--- Exercise requirements ---
The answer must consist of every line in the records below that contains the string "predictions".

--- Data in this exercise ---
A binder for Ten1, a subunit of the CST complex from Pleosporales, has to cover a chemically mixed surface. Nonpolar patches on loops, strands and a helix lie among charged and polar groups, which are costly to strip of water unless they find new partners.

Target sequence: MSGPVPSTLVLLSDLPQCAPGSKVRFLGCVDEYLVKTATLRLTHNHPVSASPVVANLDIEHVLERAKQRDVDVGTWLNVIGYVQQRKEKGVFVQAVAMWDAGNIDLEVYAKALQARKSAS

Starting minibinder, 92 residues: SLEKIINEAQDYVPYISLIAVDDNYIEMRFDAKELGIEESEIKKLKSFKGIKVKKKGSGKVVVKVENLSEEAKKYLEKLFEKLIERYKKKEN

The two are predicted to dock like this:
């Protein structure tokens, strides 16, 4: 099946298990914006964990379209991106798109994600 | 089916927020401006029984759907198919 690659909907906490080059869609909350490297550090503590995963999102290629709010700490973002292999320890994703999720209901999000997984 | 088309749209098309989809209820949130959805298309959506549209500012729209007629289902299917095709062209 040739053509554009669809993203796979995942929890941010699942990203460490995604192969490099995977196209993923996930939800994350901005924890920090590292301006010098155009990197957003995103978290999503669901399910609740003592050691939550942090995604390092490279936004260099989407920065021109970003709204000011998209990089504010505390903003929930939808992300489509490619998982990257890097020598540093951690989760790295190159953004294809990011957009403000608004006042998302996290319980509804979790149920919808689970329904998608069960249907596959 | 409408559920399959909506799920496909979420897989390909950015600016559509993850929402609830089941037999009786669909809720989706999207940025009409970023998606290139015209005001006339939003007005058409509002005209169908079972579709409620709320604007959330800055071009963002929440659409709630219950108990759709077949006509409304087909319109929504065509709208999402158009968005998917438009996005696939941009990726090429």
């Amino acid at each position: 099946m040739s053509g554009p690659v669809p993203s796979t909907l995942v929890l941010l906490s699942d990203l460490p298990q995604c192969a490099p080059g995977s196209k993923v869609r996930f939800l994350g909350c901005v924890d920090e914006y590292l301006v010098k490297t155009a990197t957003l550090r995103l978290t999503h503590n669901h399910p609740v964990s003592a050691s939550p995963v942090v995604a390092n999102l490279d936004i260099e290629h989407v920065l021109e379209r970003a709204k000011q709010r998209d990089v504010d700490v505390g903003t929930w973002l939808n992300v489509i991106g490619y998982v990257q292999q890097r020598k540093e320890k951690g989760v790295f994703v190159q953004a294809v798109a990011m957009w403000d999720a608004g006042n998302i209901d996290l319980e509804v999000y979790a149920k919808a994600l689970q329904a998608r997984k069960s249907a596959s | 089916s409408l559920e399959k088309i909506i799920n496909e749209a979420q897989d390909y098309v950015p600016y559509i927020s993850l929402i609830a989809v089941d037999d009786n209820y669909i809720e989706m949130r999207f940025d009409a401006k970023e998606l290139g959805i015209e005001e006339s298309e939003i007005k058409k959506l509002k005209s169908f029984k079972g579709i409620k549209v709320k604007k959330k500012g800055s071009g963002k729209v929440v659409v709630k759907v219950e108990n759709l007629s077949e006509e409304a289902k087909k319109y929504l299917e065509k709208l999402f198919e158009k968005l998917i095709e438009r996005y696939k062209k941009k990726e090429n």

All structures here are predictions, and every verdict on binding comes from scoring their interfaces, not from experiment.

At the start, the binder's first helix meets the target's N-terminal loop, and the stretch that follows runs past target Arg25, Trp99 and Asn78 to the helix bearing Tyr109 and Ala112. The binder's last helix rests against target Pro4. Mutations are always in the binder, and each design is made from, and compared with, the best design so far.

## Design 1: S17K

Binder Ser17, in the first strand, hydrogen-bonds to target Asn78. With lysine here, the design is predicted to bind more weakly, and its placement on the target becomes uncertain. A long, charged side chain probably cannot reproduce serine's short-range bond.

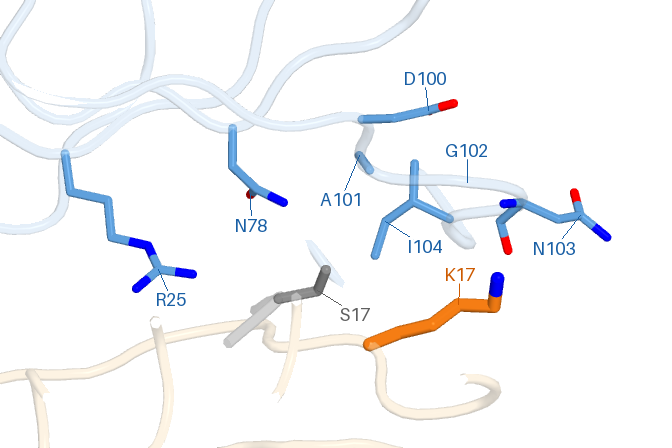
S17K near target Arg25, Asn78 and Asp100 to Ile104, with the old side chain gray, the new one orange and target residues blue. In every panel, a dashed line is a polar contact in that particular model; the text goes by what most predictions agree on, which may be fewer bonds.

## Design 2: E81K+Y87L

--- Answer box ---
All structures here are predictions, and every verdict on binding comes from scoring their interfaces, not from experiment.
S17K near target Arg25, Asn78 and Asp100 to Ile104, with the old side chain gray, the new one orange and target residues blue. In every panel, a dashed line is a polar contact in that particular model; the text goes by what most predictions agree on, which may be fewer bonds.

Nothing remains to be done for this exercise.